From one Isle to another

haitiLet’s start the week with a salute to a company that’s doing the right thing. Between its Florida and Missouri operations, Isle of Capri Casinos employs some 170 citizens of Haiti. Their salaries go to support family members on the recently earthquake-stricken island. While some casino companies that shall remain nameless pay lip service to their workers, then give them a royal shafting, Isle has shown it’s made of better stuff. It’s encouraged executives to donate to earthquake-relief funds and even paid round-trip airfares so that 14 Isle employees could return to Haiti and be with their families.

While some of the credit for this goes to CEO James Perry and COO Virginia McDowell, who ran a classy operation at Argosy Gaming back in the day, it’s also the continuation of a philanthropic Isle tradition. S&G applauds Isle’s humanitarian sensibility.

Irony is dead. That’s all I can conclude after reading a few pages of Internet rants about the triumph of Kathryn Bigelow‘s The Hurt Locker, a studiously apolitical film, over James Cameron‘s Avatar is another instance of Hollywood’s liberal (read: Jewish) tendencies. The radical-leftist ideology of Avatar seems to have flown straight through the noggins of those individuals who cite its $3 billion gross — even as the film itself mounts a frontal assault on capitalism — as an ipso facto metric of merit. (Would that make the most recent Transformers picture the year’s second-best film?)

Besides, films buffs who have been fans of Bigelow since 1987’s cult classic Near Dark (or, in my case, 1989’s Blue Steel) must be right chuffed to see her return from six years in the wilderness with a masterpiece in tow, thanks in no small part to Mark Boal‘s screenplay. Speaking as the Last Person in America to See Avatar, I enjoyed it quite a bit … and will have to do another “Blast from the Past” about the time that Cameron briefly went into partnership with — wait for it — Gary Loveman. True story.

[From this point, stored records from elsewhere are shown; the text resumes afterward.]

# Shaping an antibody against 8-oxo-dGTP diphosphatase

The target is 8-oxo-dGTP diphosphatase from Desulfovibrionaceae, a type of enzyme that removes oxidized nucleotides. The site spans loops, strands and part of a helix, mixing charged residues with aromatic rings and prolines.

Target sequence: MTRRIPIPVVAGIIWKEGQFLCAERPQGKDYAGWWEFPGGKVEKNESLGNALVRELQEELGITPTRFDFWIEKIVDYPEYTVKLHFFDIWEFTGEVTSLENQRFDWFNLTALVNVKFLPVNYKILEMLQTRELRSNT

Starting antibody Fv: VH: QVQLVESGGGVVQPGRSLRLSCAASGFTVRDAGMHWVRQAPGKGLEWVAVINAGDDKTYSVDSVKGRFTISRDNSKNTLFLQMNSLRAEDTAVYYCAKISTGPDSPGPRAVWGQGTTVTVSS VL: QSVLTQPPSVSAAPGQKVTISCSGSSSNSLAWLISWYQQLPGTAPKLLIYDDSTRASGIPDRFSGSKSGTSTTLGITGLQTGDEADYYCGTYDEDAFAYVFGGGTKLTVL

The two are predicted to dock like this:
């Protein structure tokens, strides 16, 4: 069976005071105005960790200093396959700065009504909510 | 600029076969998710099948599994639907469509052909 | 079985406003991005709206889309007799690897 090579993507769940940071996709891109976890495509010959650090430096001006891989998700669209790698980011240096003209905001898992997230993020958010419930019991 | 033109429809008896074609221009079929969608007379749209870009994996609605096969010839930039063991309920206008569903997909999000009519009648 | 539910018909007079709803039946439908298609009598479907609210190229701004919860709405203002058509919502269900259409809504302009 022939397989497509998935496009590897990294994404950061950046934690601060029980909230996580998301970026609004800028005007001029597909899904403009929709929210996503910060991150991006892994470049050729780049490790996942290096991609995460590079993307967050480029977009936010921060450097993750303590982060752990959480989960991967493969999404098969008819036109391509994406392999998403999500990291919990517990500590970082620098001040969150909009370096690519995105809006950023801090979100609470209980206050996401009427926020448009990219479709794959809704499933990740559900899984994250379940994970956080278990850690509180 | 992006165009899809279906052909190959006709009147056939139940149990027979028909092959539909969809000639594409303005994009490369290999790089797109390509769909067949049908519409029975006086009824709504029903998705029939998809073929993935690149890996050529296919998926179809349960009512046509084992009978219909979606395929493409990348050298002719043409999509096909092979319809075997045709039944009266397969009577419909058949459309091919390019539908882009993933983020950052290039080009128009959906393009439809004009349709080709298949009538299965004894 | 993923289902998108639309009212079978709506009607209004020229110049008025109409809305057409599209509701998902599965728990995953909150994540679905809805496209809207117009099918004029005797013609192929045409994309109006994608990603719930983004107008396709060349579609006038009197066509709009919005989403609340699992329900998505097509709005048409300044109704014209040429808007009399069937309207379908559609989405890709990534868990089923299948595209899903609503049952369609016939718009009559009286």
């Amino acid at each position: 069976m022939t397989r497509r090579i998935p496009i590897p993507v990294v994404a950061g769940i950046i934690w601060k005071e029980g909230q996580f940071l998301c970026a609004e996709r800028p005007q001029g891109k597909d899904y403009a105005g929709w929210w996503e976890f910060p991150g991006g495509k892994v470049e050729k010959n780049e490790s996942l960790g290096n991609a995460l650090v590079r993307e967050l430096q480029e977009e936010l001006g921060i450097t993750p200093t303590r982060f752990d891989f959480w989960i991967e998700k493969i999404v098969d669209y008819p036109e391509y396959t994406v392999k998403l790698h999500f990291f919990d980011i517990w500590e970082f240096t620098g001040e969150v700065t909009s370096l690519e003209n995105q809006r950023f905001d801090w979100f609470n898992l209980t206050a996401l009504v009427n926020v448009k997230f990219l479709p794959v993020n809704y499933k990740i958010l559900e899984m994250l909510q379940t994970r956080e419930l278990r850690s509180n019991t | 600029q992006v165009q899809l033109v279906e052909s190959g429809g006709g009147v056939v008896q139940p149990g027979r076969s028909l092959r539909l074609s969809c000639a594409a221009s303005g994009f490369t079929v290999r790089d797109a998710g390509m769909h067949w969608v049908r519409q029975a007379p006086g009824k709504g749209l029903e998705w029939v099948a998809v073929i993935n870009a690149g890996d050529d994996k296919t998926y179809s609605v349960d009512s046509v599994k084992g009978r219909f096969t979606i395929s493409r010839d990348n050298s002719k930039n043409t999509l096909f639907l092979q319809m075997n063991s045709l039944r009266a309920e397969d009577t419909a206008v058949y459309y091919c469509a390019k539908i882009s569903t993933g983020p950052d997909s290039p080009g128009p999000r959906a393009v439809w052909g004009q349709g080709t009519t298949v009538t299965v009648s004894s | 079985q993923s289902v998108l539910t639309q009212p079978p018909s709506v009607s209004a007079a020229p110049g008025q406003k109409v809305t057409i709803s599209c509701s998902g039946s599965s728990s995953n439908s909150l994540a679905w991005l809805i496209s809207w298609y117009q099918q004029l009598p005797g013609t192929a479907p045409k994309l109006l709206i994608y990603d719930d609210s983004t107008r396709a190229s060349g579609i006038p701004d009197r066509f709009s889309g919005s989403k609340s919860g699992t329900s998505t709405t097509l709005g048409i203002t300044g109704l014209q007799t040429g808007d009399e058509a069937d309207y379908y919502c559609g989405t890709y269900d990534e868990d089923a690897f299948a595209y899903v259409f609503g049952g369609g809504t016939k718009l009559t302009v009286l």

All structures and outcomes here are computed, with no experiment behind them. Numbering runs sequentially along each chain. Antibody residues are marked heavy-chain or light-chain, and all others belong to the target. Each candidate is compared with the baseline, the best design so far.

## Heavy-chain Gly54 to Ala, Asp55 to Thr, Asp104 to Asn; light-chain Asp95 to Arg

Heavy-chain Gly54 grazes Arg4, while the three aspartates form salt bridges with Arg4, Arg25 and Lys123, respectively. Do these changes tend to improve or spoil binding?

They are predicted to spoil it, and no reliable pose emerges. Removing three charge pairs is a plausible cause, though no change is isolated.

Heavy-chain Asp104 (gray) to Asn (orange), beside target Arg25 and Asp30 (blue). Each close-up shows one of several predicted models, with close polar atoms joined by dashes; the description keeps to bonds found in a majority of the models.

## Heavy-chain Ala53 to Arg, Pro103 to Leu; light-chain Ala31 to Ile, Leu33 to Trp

Extended metaphors are dangerous things. So my hat is off to Oscar winner Christoph Waltz (Inglourious Basterds) for pulling off a pair of them in his Golden Globes and Academy Awards acceptance speeches. Professional writers could learn a thing from that man’s eloquence. Good thing he received his award early in the 3.5-hour-plus marathon. Otherwise, one might have been too mind-numbed to notice his adept way with words.